Type I feed: 8g fat + 12g carbohydrate + 2g protein (per 20c unit)
Type II feed: 12g fat + 12g carbohydrate + 1g protein (per 30c unit)
Let x=amount of Type I and y=amount of Type II in the mixture.
(a) Mixture constraints:
x+y≤5 (unit consumption)
8x+12y≥24 (fat consumption) simplifies to 2x+3y≥6
12x+12y≥36 (carbohydrate consumption) simplifies to x+y≥3
2x+y≥4 (protein consumption)
(b) Objective function: $z=0.20x+0.30y (to be minimised).
(c) The graph below represents the inequalities:
The shaded region on and to the left of the blue line represents x+y≤5.
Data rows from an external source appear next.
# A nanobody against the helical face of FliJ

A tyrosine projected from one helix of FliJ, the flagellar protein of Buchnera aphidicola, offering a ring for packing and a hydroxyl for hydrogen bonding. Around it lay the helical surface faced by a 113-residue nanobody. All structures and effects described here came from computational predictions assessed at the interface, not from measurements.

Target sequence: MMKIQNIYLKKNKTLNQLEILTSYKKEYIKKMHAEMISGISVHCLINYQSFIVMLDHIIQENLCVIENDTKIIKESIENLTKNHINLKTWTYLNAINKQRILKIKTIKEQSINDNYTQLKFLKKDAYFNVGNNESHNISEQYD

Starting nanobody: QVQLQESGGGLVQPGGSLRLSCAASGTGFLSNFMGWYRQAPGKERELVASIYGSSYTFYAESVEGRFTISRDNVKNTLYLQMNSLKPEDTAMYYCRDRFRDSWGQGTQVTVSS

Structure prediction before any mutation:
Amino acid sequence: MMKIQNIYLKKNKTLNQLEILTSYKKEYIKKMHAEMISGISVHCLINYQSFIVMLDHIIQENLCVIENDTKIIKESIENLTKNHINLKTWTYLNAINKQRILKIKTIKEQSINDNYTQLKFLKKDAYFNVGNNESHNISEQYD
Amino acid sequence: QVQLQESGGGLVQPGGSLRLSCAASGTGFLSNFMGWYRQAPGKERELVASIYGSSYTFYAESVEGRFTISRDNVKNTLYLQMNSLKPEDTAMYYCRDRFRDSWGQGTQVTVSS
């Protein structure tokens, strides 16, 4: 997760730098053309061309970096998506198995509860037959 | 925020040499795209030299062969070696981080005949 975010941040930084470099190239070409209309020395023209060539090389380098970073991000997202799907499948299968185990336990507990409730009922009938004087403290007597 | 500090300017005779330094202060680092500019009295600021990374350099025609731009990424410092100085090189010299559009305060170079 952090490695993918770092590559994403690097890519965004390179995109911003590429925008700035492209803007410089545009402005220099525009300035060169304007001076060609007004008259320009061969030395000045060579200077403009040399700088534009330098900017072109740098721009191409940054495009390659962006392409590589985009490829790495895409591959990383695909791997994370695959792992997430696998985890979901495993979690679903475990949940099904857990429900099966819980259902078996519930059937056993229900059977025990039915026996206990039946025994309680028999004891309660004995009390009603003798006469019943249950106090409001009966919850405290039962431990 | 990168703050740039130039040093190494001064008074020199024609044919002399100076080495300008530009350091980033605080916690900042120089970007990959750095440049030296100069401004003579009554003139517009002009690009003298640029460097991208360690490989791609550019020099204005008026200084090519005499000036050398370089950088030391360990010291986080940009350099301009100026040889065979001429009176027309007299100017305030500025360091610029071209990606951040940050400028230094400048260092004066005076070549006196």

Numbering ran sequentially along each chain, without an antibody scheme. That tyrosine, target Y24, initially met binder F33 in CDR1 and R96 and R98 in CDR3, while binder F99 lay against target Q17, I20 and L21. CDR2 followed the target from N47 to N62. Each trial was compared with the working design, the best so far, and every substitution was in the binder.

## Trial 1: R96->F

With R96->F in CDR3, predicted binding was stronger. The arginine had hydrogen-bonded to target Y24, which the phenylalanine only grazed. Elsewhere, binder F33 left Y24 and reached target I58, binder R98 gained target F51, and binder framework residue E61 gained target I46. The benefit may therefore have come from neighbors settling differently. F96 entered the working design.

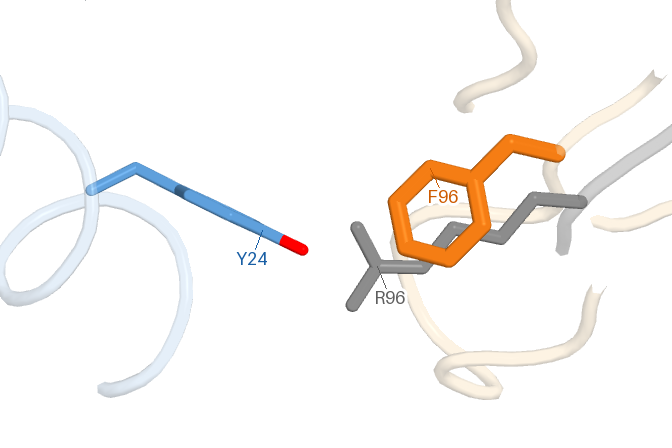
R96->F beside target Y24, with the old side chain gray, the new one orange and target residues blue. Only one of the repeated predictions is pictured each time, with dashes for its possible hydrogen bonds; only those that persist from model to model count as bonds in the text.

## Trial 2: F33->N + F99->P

The other lines represent the other inequalities and it's the regions to the right of each of these lines we are interested in. Both x and y must be positive (including zero); negative values have no meaning.
Green line: 2x+3y≥6; red line: x+y≥3; pink line: 2x+y≥4.
The lines intersect: green/pink (1.5,1); pink/red (1,2); green/red (3,0). All these points are within the blue region (x+y≤5). The red and blue lines are parallel. The only region satisfying all the inequalities is between x=3 and x=5. When x=3, y=2 (the point (3,2)). The triangular feasible region is bounded by (3,0), (3,2), (5,0).
(d) If we plug these values into the objective function z=0.20x+0.30y, we get: z=$0.60 for (3,0), $1.20 for (3,2), and $1 for (5,0).
The minimum is z=$0.60, so that's 24g fat, 36g carbohydrate, 6g protein. These satisfy the constraints at minimum cost of 60c: 3 units of Type I feed and none of Type II.